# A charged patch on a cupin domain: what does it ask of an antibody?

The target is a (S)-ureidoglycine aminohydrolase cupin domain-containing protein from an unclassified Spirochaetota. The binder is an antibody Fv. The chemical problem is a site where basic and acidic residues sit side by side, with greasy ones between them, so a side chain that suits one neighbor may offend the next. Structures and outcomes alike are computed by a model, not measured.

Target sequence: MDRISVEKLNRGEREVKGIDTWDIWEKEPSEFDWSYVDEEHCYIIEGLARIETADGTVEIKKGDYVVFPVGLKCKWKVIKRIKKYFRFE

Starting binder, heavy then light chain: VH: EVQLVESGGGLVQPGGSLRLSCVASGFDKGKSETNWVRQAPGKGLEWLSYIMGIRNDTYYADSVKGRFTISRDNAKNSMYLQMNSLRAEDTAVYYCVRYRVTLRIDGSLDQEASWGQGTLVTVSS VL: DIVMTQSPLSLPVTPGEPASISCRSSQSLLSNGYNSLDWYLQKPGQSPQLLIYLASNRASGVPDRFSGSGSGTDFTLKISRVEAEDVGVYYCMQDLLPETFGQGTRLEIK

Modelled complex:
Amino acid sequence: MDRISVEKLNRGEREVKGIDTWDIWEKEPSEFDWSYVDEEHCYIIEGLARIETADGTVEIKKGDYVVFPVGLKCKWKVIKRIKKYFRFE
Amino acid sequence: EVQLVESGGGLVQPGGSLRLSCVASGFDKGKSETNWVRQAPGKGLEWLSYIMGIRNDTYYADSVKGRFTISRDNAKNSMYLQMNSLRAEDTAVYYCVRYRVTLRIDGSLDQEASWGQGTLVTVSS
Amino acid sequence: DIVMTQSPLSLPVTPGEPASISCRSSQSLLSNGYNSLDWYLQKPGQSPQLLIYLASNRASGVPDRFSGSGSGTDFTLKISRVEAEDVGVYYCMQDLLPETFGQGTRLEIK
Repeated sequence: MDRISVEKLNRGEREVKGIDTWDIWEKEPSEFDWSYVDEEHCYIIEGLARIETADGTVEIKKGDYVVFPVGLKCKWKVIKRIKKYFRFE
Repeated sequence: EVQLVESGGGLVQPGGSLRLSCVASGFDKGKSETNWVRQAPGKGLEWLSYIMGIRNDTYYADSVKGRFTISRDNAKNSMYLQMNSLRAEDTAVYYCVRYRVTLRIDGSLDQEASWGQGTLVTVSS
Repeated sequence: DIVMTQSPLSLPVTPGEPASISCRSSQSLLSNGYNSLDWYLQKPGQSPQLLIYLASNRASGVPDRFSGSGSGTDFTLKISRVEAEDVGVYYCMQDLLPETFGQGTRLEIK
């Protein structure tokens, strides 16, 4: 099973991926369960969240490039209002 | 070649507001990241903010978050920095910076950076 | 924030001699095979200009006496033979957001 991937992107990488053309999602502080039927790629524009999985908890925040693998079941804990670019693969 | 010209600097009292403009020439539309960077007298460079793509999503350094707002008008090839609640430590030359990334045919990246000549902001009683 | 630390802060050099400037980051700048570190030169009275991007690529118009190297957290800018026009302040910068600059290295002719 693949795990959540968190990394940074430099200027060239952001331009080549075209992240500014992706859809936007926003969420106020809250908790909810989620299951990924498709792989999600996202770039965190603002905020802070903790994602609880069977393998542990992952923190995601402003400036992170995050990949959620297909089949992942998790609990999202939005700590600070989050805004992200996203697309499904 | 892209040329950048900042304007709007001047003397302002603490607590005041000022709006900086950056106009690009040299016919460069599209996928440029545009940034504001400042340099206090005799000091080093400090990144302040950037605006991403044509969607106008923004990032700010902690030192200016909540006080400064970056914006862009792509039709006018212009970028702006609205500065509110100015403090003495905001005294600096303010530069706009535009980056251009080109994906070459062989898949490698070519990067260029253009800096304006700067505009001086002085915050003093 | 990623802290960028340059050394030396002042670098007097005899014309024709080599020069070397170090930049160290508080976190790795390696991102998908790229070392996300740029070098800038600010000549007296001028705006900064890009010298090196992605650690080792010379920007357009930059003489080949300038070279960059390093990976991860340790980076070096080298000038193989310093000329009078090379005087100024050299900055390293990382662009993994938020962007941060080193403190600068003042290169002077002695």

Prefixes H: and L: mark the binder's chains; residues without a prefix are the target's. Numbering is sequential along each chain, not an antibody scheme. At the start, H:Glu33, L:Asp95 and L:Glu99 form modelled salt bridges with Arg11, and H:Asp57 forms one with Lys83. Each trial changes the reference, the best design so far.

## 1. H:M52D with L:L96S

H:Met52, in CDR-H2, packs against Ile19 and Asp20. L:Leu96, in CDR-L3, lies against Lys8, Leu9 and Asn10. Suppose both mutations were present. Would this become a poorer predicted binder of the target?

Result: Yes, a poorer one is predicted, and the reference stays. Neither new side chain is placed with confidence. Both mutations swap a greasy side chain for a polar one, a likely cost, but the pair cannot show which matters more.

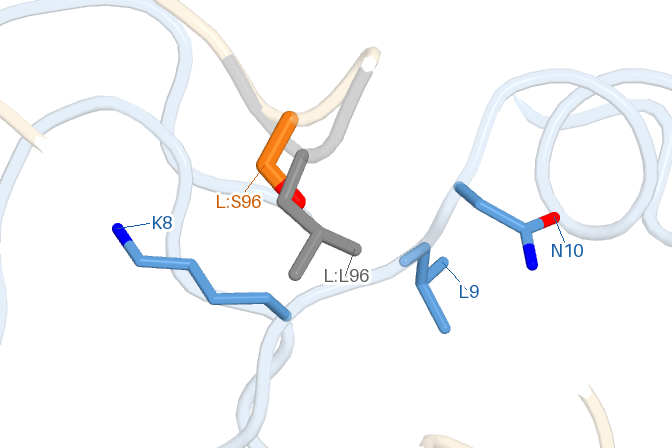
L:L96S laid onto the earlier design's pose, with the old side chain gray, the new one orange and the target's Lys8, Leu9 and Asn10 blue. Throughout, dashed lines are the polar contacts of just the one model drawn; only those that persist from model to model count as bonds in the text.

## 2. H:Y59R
########
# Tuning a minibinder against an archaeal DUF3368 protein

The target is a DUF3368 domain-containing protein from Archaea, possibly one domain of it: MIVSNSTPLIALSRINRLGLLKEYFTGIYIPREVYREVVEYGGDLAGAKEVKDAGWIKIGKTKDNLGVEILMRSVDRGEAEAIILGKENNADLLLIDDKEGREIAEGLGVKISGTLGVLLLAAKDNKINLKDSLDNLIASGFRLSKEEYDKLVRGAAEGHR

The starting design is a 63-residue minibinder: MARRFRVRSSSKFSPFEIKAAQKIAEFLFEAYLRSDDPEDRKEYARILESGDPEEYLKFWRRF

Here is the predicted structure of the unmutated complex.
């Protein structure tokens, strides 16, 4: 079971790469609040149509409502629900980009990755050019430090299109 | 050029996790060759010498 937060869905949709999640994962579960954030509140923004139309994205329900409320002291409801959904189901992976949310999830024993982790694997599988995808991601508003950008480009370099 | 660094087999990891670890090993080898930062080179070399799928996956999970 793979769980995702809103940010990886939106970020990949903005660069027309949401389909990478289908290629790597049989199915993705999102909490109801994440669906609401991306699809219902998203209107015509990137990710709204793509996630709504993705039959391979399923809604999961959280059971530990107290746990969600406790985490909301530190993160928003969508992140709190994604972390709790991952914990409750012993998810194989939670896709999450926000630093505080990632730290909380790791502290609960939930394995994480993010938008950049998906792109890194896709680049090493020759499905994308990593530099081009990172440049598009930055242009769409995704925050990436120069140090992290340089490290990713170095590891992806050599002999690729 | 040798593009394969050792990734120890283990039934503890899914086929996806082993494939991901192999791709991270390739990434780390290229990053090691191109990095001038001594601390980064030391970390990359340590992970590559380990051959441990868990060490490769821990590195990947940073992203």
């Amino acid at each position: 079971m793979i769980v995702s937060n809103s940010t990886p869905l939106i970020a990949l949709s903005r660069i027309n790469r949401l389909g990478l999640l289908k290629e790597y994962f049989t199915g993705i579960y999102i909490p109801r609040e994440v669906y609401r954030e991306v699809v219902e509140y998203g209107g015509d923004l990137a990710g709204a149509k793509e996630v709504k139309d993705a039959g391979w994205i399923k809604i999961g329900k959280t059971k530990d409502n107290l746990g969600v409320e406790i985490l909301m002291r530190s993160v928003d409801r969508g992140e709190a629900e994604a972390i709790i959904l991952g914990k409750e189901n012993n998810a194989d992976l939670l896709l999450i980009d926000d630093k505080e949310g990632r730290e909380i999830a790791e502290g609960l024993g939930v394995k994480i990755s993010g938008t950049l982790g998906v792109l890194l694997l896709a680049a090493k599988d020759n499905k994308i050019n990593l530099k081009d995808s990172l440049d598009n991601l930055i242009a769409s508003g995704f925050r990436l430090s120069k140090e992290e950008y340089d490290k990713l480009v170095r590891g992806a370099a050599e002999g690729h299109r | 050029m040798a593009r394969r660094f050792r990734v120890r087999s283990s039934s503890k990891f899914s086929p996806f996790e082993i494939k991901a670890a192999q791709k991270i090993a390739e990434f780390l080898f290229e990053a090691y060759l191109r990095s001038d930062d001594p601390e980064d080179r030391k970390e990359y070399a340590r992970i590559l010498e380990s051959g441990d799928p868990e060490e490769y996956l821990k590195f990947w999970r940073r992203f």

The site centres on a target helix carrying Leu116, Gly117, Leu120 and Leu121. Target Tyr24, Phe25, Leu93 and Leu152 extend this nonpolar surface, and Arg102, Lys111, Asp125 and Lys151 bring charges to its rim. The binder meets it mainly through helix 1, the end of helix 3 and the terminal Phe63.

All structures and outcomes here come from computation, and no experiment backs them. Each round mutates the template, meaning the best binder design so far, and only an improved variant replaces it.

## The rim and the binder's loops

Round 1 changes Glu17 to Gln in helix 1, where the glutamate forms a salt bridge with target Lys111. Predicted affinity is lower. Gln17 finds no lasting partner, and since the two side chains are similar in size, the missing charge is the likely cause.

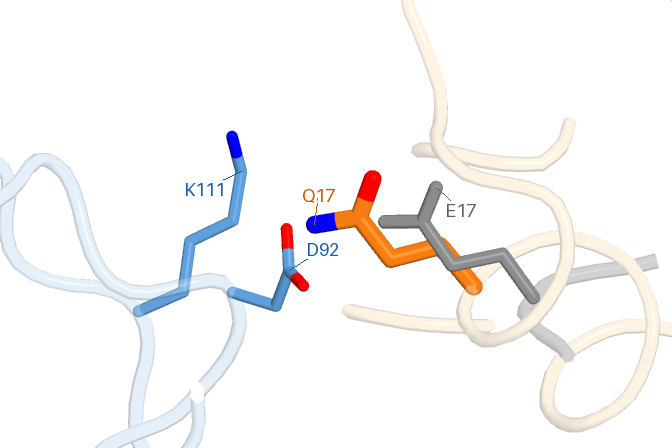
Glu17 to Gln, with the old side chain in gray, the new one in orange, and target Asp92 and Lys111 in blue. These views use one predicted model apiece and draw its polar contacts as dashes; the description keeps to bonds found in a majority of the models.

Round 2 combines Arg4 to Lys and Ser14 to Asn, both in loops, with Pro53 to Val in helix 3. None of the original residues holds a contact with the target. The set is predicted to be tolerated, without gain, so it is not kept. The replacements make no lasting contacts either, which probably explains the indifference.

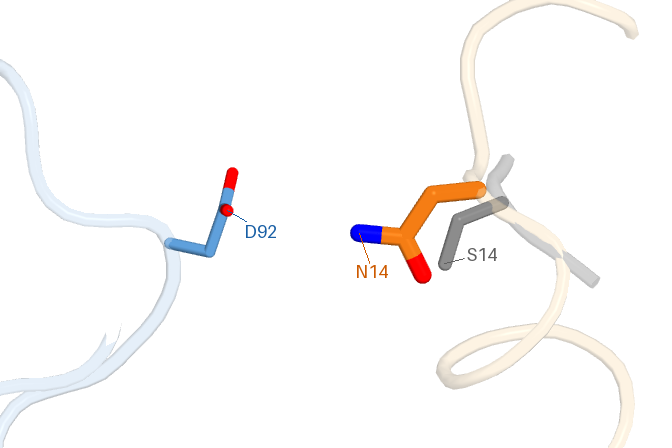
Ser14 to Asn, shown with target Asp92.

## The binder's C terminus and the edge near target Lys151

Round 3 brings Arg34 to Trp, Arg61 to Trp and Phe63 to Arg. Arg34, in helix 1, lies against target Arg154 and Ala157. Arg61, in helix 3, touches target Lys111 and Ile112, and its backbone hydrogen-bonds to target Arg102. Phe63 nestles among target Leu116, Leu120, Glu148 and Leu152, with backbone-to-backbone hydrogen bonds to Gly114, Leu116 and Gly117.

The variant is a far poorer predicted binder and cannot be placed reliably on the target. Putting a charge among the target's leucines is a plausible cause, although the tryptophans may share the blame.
########
Keeping every character as it is, restate the lines above that run from the line with "L:L96S laid onto" through the line with "## 2. H:Y59R", both included, and nothing else.

L:L96S laid onto the earlier design's pose, with the old side chain gray, the new one orange and the target's Lys8, Leu9 and Asn10 blue. Throughout, dashed lines are the polar contacts of just the one model drawn; only those that persist from model to model count as bonds in the text.

## 2. H:Y59R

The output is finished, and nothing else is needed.